Parametrizations

[Noob88]

Ok, so for homework tonight in Calculus we are supposed to find Cartesian equations for a curve that contains the parametrized curve. These problems started off rather easily but as they started using sin, cos, tan, sec, etc. it got rather confusing.

Ex:
x=t, y=sqrt(t), t>=0
y=sqrt(x) [found by solving for Y]

There were quite a few easy ones like that, and now I have

x=tan(t), y=-2sec(t), -pi/2 < t < pi/2

To be honest, I really have no idea where to start now. A hasty reply would be appreciated :biggrin:

[Weregoose]

tan‾¹(x)=t

Go for it.

[thornahawk]

I was slightly confused by your post, so I'll assume you meant "turn parametric Cartesian equations into vanilla Cartesian equations". :)

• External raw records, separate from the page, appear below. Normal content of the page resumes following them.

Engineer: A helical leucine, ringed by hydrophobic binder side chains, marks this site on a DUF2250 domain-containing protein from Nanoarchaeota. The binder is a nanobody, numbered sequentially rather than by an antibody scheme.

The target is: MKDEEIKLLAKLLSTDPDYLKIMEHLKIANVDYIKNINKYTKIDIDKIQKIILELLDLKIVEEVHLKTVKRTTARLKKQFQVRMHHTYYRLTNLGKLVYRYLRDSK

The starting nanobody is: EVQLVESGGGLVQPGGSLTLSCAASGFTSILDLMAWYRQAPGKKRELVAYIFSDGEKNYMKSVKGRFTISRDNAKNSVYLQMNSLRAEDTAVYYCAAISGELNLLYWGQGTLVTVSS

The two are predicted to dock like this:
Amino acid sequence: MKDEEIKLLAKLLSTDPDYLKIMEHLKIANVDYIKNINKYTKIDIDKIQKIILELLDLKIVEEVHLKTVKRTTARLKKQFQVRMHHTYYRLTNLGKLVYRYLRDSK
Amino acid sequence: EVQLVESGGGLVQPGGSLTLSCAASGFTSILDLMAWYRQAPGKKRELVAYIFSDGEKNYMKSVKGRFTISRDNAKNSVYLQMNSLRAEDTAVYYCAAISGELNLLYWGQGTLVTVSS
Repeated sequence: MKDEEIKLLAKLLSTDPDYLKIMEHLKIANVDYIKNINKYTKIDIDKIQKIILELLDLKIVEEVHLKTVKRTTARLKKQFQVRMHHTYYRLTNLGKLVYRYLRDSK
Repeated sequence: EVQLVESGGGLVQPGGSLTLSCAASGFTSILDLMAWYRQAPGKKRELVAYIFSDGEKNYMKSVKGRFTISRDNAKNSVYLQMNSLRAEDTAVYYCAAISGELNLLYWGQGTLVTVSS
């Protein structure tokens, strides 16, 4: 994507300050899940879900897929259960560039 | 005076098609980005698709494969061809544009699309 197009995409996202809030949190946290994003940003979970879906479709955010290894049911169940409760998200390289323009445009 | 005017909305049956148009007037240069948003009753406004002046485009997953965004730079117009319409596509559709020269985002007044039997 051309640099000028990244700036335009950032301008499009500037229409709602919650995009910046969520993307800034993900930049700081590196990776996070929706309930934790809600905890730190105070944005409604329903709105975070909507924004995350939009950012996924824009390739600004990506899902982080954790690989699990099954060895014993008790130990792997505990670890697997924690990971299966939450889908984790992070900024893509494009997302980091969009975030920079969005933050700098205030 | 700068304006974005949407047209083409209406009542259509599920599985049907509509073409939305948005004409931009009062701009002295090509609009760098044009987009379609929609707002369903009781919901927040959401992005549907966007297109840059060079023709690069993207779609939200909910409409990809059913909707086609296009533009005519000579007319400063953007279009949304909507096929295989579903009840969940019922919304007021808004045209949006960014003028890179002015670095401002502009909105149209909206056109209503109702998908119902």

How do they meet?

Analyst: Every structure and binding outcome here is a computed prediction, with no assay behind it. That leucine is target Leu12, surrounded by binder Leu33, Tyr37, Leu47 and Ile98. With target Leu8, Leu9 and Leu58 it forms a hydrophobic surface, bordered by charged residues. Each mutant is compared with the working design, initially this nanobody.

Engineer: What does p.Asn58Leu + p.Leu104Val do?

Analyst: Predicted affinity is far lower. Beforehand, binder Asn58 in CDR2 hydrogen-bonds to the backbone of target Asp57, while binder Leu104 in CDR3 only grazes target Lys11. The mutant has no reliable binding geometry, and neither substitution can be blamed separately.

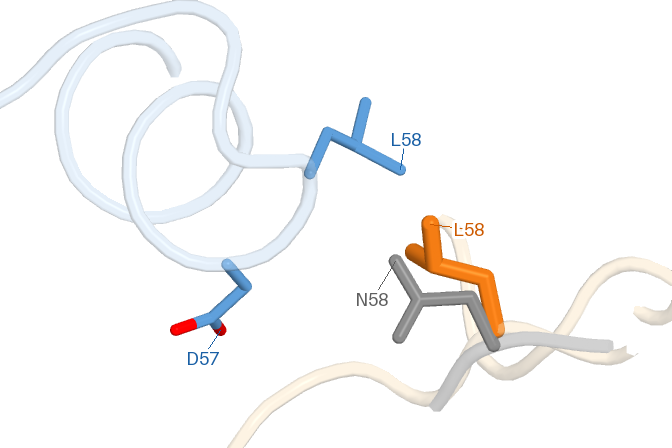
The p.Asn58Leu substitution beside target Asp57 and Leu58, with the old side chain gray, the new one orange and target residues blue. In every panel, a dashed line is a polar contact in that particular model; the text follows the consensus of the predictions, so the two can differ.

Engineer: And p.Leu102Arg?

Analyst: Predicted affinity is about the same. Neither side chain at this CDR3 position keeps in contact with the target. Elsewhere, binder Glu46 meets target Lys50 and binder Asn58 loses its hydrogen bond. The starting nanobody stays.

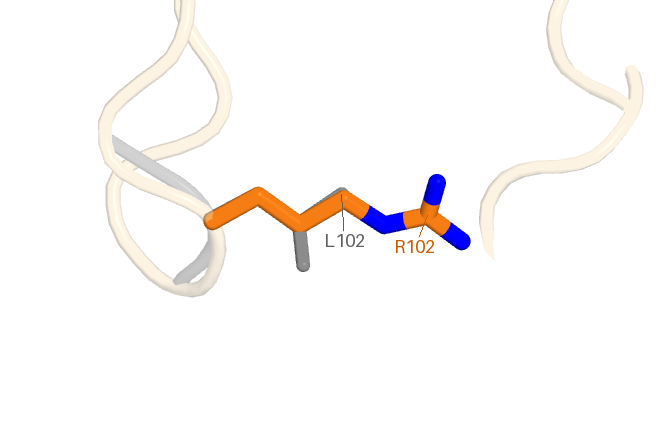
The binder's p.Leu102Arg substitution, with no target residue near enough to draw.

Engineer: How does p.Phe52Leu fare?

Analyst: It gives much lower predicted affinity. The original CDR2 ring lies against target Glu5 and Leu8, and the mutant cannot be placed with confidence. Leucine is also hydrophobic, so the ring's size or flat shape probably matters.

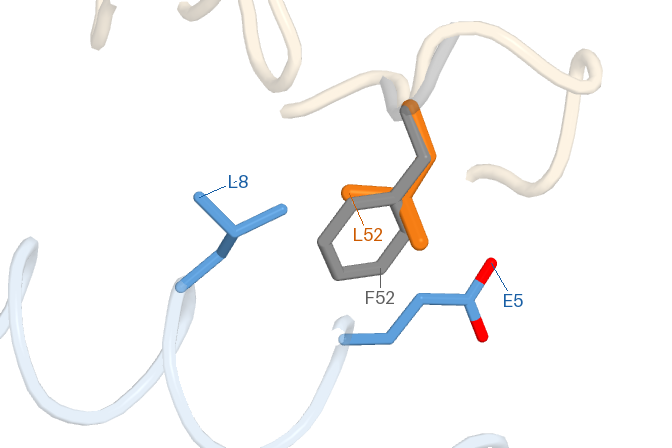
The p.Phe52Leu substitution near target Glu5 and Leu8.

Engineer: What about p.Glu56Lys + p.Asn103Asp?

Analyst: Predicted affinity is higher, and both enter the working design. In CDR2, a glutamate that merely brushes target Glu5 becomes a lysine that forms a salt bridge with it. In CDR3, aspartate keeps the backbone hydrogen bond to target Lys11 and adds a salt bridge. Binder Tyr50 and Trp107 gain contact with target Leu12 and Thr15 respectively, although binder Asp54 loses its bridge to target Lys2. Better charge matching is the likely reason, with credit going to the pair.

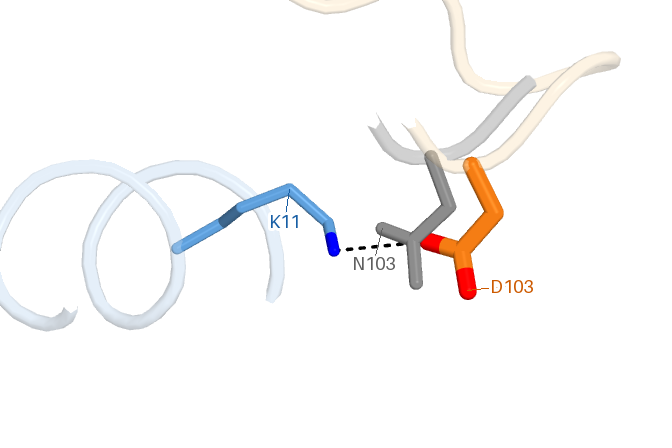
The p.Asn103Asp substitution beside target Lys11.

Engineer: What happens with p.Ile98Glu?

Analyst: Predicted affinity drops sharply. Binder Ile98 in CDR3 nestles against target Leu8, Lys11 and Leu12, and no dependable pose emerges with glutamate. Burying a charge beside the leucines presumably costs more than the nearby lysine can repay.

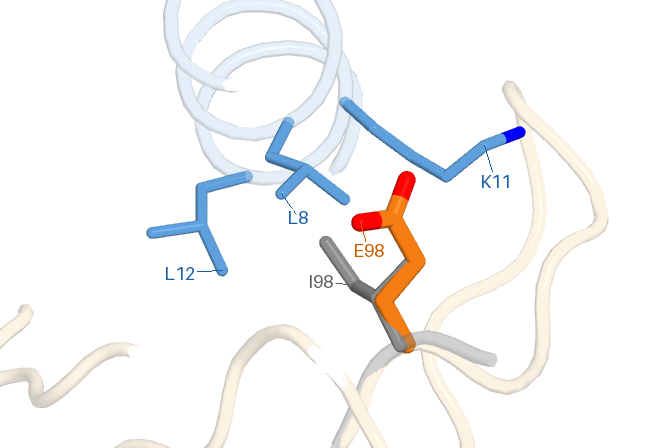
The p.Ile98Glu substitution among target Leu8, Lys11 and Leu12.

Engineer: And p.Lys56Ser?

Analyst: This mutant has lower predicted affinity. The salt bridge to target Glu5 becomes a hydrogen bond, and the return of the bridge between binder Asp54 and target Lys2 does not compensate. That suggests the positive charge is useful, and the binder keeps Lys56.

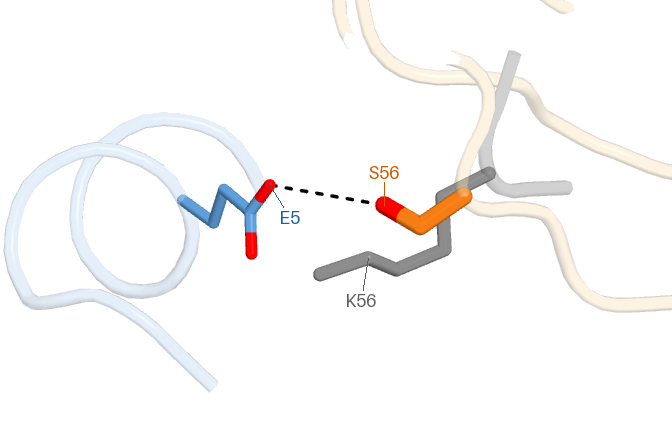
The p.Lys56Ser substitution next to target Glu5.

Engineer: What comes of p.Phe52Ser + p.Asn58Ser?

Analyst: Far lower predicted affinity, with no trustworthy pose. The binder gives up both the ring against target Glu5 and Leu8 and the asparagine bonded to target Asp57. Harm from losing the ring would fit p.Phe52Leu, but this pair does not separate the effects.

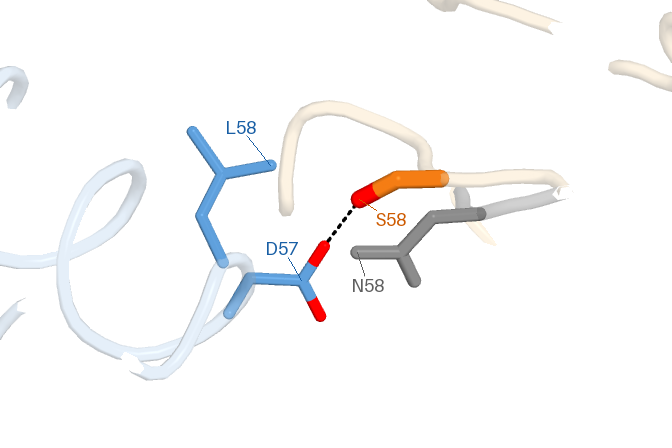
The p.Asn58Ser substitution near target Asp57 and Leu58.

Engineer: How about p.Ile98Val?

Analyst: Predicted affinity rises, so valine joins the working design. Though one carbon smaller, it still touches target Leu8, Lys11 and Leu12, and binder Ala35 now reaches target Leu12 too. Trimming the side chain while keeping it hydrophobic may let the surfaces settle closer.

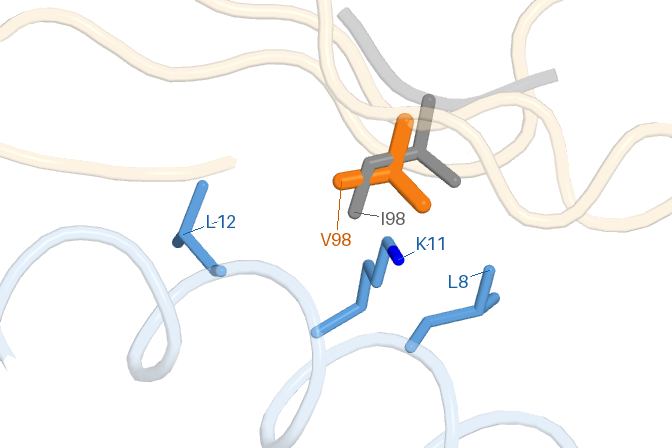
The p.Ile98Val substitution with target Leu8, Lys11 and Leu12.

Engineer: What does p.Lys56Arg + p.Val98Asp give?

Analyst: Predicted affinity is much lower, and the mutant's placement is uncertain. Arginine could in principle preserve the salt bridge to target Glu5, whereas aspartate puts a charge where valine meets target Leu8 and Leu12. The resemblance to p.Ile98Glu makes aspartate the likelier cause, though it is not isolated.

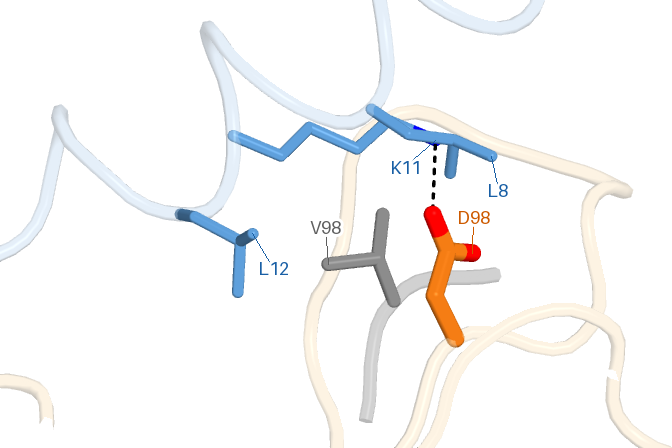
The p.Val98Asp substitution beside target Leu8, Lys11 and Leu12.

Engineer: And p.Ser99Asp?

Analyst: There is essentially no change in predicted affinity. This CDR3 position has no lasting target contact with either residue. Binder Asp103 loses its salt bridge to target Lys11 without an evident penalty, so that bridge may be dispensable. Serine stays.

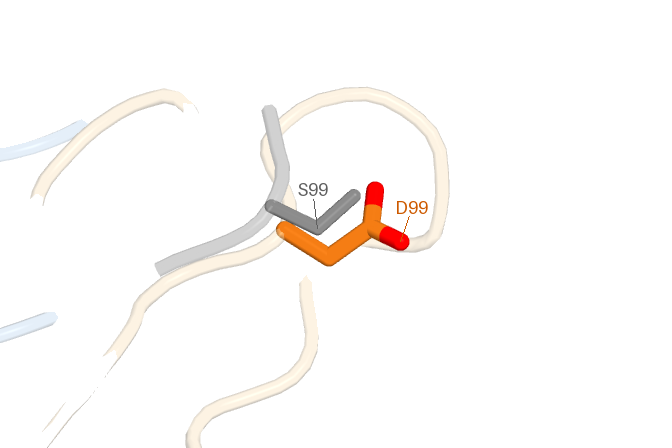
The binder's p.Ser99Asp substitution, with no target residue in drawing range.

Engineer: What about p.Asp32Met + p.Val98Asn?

The first example you gave is trivial, of course. :D

The second one... that needs a basic trig formula:

sec²(t)-tan²(t)=1

Solve for sec(t) and tan(t) in those two equations and substitute.
There are a lot of other tricks to convert between the two representations (parametric and plain Cartesian), so if you get stuck on something, just post here. :)

thornahawk

[DarkerLine]

Another way to do it besides the one thornahawk mentioned (if you don't end up seeing the trig identity right away):

You could start off with solving to get t=tan^-1(x) and y=-2sec(tan^-1(x)). However, that might not be simplified enough for your teacher.
To simplify this, imagine a right triangle with the perpendicular sides 1 and x. The tangent of the angle next to the 1 is opposite/adjacent = x/1=x (This was our goal in choosing the sides 1 and x for the triangle). So this angle is tan^-1(x). Now we take the secant of that angle: hypotenuse/adjacent = √(x²+1)/1 = √(x²+1) to get our final answer:

y=-2√(x²+1)

[Noob88]

Alright thanks... That helped out a lot with that problem but the whole chapter itself is really confusing to me I just can't seem to get it

[Weregoose]

Keep posting, if it will help make something click.

[Noob88]

Ok to dumb it down just a bit, I know sec²(t)-tan²(t)=1, but could you show me the steps you would go about in getting the final equation? I'm more of a trig person than a geometry person so that kind of stuff makes more sense to me. Sorry to be such a bother but it would be really beneficial to me to see all the steps to get from the beginning to the answer

[EDIT] Ahh I'm catching on now... so is there some kind of rule/law that says sec(tan^-1(x)) = √(x²+1)... This is the only part I really need explained to me now please

Wait a second... The graphs of y=-2sec(tan^-1(x)) and y=√(x²+1) are showing up as different graphs on my calculator... Now I'm completely confused...

I cleaned up your post a wee bit - thornahawk

[DarkerLine]

Well, since sec(tan^-1(x))=√(x²+1), what should -2sec(tan^-1(x)) be?

[Noob88]

Ok I got it thanks guys, It's really just a matter of me learning my trig identities a bit better I suppose.